[ENTRIES SHOWN]

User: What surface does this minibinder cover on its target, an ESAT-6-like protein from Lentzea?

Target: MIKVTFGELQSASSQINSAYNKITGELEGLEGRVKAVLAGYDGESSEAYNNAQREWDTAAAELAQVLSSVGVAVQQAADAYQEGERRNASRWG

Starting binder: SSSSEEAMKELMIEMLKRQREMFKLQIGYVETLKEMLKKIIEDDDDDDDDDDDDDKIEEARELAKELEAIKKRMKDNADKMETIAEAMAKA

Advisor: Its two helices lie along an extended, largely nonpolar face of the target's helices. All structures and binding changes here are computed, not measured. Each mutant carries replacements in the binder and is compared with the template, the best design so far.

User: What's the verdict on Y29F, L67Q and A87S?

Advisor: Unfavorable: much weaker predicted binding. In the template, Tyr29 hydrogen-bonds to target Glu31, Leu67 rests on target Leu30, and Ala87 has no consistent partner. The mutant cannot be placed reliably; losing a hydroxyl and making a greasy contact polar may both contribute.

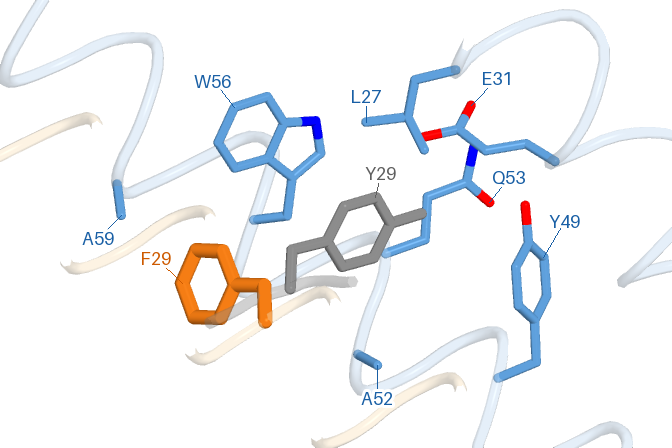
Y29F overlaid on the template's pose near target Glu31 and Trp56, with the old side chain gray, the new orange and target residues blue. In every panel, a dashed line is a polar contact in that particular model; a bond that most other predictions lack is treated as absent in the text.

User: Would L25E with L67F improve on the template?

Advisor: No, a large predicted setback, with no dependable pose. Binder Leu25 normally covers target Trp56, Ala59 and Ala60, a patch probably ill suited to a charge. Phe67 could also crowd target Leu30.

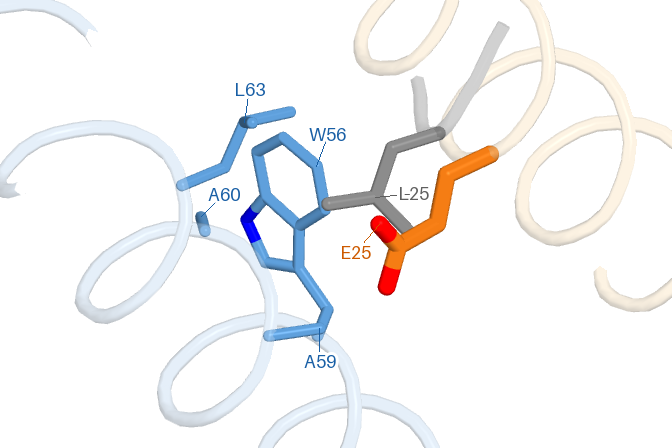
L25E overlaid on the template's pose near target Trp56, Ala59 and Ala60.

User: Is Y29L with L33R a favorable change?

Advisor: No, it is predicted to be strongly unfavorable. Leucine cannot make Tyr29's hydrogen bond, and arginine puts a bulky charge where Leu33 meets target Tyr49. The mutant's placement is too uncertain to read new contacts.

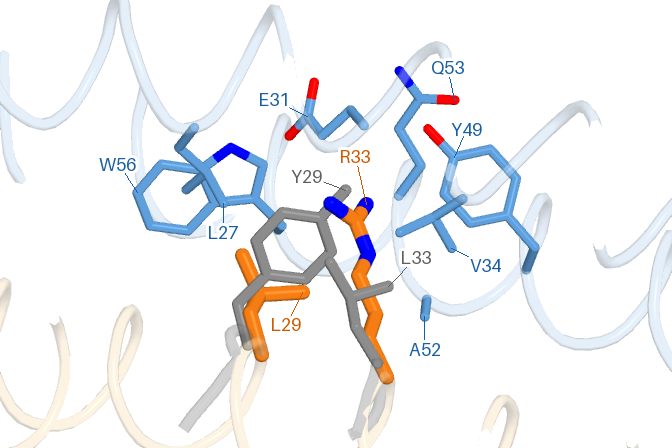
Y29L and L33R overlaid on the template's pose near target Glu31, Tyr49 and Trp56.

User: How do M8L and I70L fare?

[/ENTRIES SHOWN]

Determine how many lines in the listing above contain the word "binding". Provide that figure only.

2